Sleep isn’t lost time,
or just a way to rest when all our important work is done.
Instead, it’s a critical function,
during which your body balances and regulates its vital systems,
affecting respiration
and regulating everything from circulation to growth and immune response.
That’s great, but you can worry about all those things after this test, right?
Well, not so fast.
It turns out that sleep is also crucial for your brain,
with a fifth of your body’s circulatory blood
being channeled to it as you drift off.
And what goes on in your brain while you sleep
is an intensely active period of restructuring
that’s crucial for how our memory works.
At first glance,
our ability to remember things doesn’t seem very impressive at all.
19th century psychologist Herman Ebbinghaus
demonstrated that we normally forget 40% of new material
within the first twenty minutes,
a phenomenon known as the forgetting curve.
But this loss can be prevented through memory consolidation,
the process by which information is moved
from our fleeting short-term memory to our more durable long-term memory.

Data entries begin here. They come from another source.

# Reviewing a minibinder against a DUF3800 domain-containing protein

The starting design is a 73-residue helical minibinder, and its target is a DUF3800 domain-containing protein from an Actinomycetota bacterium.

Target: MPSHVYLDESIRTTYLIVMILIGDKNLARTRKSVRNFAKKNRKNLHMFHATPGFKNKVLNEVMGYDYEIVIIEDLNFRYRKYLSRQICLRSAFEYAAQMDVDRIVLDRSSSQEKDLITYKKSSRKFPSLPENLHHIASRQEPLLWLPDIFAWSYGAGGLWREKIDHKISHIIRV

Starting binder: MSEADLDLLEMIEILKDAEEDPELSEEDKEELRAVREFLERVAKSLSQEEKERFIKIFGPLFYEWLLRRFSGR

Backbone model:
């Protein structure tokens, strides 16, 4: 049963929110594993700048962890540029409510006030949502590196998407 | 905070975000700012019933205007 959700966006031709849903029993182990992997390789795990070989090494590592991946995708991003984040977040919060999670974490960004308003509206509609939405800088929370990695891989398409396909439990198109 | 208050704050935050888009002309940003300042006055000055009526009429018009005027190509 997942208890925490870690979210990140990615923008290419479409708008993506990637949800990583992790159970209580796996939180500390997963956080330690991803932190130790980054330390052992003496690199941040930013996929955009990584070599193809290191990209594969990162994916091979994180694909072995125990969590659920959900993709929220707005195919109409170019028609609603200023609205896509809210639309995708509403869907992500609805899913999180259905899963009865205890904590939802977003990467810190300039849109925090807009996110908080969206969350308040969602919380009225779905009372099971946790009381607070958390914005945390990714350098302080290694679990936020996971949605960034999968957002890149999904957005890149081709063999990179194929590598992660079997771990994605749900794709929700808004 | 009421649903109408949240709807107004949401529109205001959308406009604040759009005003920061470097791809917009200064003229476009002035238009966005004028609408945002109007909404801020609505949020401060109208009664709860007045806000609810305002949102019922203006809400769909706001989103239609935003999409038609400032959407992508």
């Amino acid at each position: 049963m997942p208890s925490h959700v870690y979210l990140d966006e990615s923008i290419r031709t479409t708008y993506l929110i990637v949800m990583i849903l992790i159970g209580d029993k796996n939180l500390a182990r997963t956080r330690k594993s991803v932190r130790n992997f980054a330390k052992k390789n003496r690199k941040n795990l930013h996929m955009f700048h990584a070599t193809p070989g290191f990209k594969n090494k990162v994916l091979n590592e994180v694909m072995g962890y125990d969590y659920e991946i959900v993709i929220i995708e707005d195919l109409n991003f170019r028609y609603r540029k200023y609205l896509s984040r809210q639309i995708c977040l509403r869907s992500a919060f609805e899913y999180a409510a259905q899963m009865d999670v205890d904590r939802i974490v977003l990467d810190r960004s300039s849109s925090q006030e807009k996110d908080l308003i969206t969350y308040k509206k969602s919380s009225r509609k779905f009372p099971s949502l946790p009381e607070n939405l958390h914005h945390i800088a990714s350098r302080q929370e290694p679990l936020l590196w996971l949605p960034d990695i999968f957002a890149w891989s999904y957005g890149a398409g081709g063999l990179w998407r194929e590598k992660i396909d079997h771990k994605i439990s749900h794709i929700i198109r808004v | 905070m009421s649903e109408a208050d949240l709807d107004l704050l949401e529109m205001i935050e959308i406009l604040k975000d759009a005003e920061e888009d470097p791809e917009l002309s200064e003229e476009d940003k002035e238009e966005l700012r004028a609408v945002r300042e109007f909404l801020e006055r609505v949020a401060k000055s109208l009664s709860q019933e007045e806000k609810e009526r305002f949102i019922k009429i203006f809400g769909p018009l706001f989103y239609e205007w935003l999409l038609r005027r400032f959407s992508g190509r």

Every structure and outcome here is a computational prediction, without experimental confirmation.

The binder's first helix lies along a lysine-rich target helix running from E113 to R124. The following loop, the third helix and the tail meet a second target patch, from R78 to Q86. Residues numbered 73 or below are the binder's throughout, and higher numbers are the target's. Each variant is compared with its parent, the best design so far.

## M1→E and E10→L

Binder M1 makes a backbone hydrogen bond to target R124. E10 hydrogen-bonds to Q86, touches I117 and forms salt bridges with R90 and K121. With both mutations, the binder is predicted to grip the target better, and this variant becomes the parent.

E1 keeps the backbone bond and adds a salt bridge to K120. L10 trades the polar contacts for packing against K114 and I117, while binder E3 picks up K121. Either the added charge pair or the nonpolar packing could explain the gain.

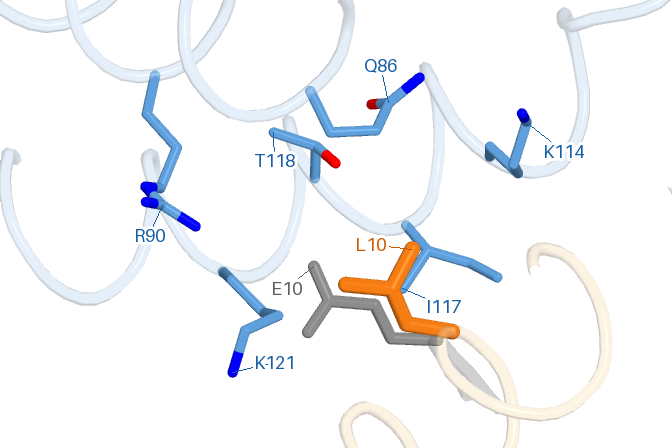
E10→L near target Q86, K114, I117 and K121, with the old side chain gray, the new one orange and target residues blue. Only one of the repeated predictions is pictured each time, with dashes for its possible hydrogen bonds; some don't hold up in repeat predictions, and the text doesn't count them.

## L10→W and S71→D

This consolidation occurs with the help of a major part of the brain,
known as the hippocampus.
Its role in long-term memory formation
was demonstrated in the 1950s by Brenda Milner
in her research with a patient known as H.M.
After having his hippocampus removed,
H.M.’s ability to form new short-term memories was damaged,
but he was able to learn physical tasks through repetition.
Due to the removal of his hippocampus,
H.M.’s ability to form long-term memories was also damaged.
What this case revealed, among other things,
was that the hippocampus was specifically involved
in the consolidation of long-term declarative memory,
such as the facts and concepts you need to remember for that test,
rather than procedural memory,
such as the finger movements you need to master for that recital.
Milner’s findings, along with work by Eric Kandel in the 90’s,
have given us our current model of how this consolidation process works.
Sensory data is initially transcribed
and temporarily recorded in the neurons as short-term memory.
From there, it travels to the hippocampus,
which strengthens and enhances the neurons in that cortical area.
Thanks to the phenomenon of neuroplasticity,
new synaptic buds are formed, allowing new connections between neurons,
and strengthening the neural network
where the information will be returned as long-term memory.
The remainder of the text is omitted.